======== MATERIAL FOR THIS TASK ========

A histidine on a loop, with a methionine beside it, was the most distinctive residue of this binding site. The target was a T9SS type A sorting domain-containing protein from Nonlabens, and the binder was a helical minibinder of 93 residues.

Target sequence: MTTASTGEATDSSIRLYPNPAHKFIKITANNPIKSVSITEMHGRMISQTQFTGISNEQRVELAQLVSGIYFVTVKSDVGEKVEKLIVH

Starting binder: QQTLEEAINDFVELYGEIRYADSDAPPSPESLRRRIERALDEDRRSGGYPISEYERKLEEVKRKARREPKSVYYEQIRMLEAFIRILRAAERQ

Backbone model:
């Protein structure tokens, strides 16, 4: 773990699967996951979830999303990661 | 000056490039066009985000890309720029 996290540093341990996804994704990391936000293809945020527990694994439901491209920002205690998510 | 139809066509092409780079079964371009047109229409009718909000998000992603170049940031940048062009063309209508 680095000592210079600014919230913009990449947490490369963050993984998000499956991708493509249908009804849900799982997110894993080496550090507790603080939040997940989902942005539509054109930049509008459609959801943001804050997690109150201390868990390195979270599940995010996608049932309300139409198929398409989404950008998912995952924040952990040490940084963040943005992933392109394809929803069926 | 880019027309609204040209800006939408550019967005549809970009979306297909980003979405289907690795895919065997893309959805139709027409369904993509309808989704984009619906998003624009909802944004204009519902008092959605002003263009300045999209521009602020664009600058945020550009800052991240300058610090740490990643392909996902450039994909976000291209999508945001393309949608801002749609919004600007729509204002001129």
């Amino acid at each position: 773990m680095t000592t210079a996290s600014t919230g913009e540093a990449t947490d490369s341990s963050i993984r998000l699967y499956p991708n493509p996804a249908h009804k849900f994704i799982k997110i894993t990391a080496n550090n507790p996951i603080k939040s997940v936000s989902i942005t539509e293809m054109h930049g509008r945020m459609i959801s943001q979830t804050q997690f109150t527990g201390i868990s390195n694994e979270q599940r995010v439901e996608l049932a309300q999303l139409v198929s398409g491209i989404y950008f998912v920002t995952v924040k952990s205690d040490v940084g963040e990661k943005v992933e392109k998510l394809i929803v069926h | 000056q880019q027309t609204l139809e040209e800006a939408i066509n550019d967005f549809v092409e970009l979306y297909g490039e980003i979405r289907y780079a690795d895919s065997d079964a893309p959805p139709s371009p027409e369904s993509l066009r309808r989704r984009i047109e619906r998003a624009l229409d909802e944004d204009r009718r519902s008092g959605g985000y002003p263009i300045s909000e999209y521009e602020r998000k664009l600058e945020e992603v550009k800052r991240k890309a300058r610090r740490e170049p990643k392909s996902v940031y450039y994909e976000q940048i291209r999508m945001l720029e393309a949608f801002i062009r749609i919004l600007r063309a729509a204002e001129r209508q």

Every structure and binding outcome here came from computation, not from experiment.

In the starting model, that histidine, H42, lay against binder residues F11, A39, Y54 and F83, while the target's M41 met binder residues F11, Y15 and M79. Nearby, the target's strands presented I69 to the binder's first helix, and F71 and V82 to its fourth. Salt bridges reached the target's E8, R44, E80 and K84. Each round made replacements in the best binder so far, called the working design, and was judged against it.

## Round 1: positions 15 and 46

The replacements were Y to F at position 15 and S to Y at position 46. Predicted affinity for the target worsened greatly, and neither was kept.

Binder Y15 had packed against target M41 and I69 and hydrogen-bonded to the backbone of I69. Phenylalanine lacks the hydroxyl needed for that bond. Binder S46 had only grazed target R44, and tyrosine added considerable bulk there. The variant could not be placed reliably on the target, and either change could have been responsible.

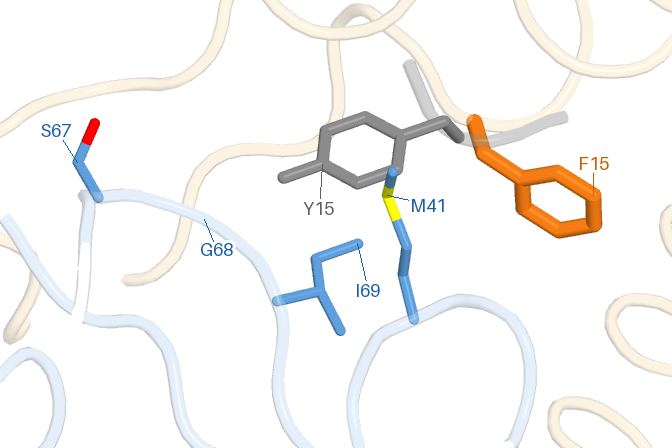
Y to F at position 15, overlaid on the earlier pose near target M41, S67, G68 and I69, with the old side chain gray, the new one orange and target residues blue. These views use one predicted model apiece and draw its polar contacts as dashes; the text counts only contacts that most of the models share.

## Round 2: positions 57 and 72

========

**TASK GOAL:** Begin at the top of the records above and quote each line exactly, ending with the line that contains "structure tokens, strides".

**PROBLEM SOLUTION:**
A histidine on a loop, with a methionine beside it, was the most distinctive residue of this binding site. The target was a T9SS type A sorting domain-containing protein from Nonlabens, and the binder was a helical minibinder of 93 residues.

Target sequence: MTTASTGEATDSSIRLYPNPAHKFIKITANNPIKSVSITEMHGRMISQTQFTGISNEQRVELAQLVSGIYFVTVKSDVGEKVEKLIVH

Starting binder: QQTLEEAINDFVELYGEIRYADSDAPPSPESLRRRIERALDEDRRSGGYPISEYERKLEEVKRKARREPKSVYYEQIRMLEAFIRILRAAERQ

Backbone model:
């Protein structure tokens, strides 16, 4: 773990699967996951979830999303990661 | 000056490039066009985000890309720029 996290540093341990996804994704990391936000293809945020527990694994439901491209920002205690998510 | 139809066509092409780079079964371009047109229409009718909000998000992603170049940031940048062009063309209508 680095000592210079600014919230913009990449947490490369963050993984998000499956991708493509249908009804849900799982997110894993080496550090507790603080939040997940989902942005539509054109930049509008459609959801943001804050997690109150201390868990390195979270599940995010996608049932309300139409198929398409989404950008998912995952924040952990040490940084963040943005992933392109394809929803069926 | 880019027309609204040209800006939408550019967005549809970009979306297909980003979405289907690795895919065997893309959805139709027409369904993509309808989704984009619906998003624009909802944004204009519902008092959605002003263009300045999209521009602020664009600058945020550009800052991240300058610090740490990643392909996902450039994909976000291209999508945001393309949608801002749609919004600007729509204002001129």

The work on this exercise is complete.